For mammals, we call this process “habituation”, and this can sometimes be reversed by housing the animal with conspecifics that are exhibiting appropriate behaviors and posturing so that the human raised animal can learn these important skills, however it’s not always fruitful.

Ducklings are especially susceptible to human imprinting – our rehabilitators take very careful measures when they’re in our care to ensure they grow up with wild instincts necessary for survival in the wild after they’re released.

For birds, though, this time period when they are young is called “imprinting”, in which they establish what they belong with by what’s taking care of them.  Regardless if a bird imprints appropriately on conspecifics (animals of the same species) or on humans, the process is irreversible because it actually promotes a physical change in their brain structure, and therefore cannot be undone no matter what method is attempted.

Now, that may sound friendly and nice, but in reality, for wild animals what they belong with is what they look to as equals to compete with for food, space, resources, and breeding.  This guarantees that the human imprinted bird will never be able to be wild because of lack of appreciation for their conspecifics, as well as not recognize predators, and be a threat to humans, as well.  Wild animals need to be able to recognize people as potential threats to keep them safe, as well as to keep people safe.  As you can imagine, it would be compromising for wildlife to not fear humans.

Licensed wildlife rehabilitators are able to avoid imprinting baby birds with various techniques, with an overall common theme of limiting their visual connection with people.

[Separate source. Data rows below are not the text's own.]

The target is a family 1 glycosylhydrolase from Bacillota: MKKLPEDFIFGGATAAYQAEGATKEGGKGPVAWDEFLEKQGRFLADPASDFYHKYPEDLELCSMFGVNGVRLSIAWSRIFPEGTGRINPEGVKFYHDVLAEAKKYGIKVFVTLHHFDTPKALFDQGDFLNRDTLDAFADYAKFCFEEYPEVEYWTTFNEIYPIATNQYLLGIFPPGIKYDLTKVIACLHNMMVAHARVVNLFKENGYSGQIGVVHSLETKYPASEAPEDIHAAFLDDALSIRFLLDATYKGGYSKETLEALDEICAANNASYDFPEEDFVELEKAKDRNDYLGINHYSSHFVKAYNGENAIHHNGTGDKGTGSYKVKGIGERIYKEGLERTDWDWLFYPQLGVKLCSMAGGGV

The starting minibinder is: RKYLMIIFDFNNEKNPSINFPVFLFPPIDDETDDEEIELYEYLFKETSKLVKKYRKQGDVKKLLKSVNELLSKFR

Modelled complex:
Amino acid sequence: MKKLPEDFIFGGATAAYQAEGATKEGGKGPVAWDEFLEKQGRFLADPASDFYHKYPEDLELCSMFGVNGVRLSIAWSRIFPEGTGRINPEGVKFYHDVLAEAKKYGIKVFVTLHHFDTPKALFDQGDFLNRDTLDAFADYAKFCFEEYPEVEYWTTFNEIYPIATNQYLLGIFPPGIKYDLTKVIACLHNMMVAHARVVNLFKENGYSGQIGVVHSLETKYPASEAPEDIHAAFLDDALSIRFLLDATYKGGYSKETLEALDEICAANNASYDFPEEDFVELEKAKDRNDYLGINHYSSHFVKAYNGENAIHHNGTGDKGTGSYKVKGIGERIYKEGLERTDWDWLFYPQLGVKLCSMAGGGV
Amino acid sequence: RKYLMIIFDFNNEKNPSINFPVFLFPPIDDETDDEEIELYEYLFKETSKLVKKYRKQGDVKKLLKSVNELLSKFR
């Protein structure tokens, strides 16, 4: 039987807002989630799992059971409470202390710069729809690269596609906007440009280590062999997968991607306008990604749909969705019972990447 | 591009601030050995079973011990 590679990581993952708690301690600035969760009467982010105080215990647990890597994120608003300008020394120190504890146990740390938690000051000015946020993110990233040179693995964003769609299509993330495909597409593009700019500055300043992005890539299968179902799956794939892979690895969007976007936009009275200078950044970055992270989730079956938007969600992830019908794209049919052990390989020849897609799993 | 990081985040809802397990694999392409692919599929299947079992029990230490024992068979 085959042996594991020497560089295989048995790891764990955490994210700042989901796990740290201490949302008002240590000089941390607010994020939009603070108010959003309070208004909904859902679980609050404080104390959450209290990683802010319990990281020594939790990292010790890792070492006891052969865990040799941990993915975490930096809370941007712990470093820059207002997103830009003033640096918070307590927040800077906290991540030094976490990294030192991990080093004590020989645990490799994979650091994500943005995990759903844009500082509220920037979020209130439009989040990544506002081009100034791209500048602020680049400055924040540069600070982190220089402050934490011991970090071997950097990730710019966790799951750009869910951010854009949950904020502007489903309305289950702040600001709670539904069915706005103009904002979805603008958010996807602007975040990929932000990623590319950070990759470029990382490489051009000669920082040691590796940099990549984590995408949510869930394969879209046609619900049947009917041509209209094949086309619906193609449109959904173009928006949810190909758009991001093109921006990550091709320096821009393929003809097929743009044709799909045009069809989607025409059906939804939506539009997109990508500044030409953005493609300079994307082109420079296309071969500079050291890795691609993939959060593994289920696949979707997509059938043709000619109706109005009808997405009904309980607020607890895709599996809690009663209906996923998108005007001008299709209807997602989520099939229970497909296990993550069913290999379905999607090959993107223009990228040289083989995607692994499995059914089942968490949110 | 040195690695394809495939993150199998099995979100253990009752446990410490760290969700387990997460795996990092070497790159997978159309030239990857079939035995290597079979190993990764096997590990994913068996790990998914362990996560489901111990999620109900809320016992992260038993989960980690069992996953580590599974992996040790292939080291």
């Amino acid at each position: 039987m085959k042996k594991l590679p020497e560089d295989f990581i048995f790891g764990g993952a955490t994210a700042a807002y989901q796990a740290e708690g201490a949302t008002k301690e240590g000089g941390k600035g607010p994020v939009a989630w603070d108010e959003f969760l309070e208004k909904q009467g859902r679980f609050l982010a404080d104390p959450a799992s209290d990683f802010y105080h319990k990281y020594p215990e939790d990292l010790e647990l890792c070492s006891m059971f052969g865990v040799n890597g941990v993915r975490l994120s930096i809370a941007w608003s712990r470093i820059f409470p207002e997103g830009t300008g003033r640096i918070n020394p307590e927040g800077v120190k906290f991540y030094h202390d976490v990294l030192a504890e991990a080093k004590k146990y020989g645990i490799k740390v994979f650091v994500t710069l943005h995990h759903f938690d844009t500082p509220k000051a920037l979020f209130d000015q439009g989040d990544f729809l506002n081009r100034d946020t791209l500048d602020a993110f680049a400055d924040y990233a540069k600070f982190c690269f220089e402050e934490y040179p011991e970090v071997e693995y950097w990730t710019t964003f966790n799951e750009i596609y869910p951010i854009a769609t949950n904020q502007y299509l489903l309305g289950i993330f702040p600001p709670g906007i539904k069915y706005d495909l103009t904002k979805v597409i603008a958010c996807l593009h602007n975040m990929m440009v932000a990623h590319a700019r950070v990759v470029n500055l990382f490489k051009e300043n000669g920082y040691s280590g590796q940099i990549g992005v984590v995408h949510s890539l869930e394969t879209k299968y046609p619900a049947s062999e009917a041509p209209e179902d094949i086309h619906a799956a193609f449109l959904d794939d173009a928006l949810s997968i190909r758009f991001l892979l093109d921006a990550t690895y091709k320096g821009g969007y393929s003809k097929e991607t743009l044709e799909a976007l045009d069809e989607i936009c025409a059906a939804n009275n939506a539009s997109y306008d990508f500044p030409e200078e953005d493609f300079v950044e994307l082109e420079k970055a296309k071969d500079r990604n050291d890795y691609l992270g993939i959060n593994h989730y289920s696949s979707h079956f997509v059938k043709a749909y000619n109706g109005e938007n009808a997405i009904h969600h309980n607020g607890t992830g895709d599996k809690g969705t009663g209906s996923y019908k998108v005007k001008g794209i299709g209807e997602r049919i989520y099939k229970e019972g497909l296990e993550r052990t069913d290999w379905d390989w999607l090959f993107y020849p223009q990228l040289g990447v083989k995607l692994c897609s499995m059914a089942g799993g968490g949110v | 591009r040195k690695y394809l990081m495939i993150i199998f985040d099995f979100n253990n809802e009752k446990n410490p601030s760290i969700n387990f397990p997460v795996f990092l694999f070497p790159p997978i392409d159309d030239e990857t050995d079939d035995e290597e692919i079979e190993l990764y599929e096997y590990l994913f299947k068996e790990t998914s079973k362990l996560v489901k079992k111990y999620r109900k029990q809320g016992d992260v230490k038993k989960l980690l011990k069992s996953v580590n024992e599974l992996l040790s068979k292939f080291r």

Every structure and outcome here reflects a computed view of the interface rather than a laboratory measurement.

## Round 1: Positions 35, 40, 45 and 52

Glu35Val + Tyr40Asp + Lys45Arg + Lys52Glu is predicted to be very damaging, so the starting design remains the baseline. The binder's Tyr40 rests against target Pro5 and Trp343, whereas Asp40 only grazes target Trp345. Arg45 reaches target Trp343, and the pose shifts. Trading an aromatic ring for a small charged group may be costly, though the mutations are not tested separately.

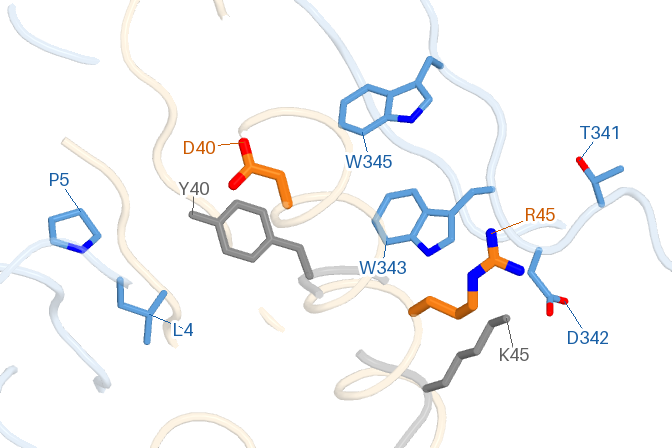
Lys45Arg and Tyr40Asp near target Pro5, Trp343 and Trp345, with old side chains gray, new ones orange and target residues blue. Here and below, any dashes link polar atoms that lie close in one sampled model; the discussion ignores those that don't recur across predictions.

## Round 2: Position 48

Imprinting is a process still studied by scientists, and is quite an illusive topic.  What we do know, however, is that different bird species have different imprinting windows, times at which baby birds are susceptible to the process of imprinting. Although in general, we know that once the process is completed, it is permanent.  We also know that imprinting is a visual association process.  For this reason, it is crucial to the survival of the bird that people are able to put the animal under a licensed wildlife rehabilitator’s care as soon as possible after collection.

Licensed wildlife rehabilitators receive a state permit by taking special classes and courses to learn how best to feed, raise, and interact with wild animals so that they are able to build crucial skills to be successful in the wild.

Release is always the number one goal of wildlife rehabilitators, and so they will always do everything in their power to achieve this.

Here, at Cedar Run, we see thousands of babies every year, during what we call “Baby Season”. Our staff and volunteers work tirelessly, often from sunrise to sunset, to give those animals their best chance of survival.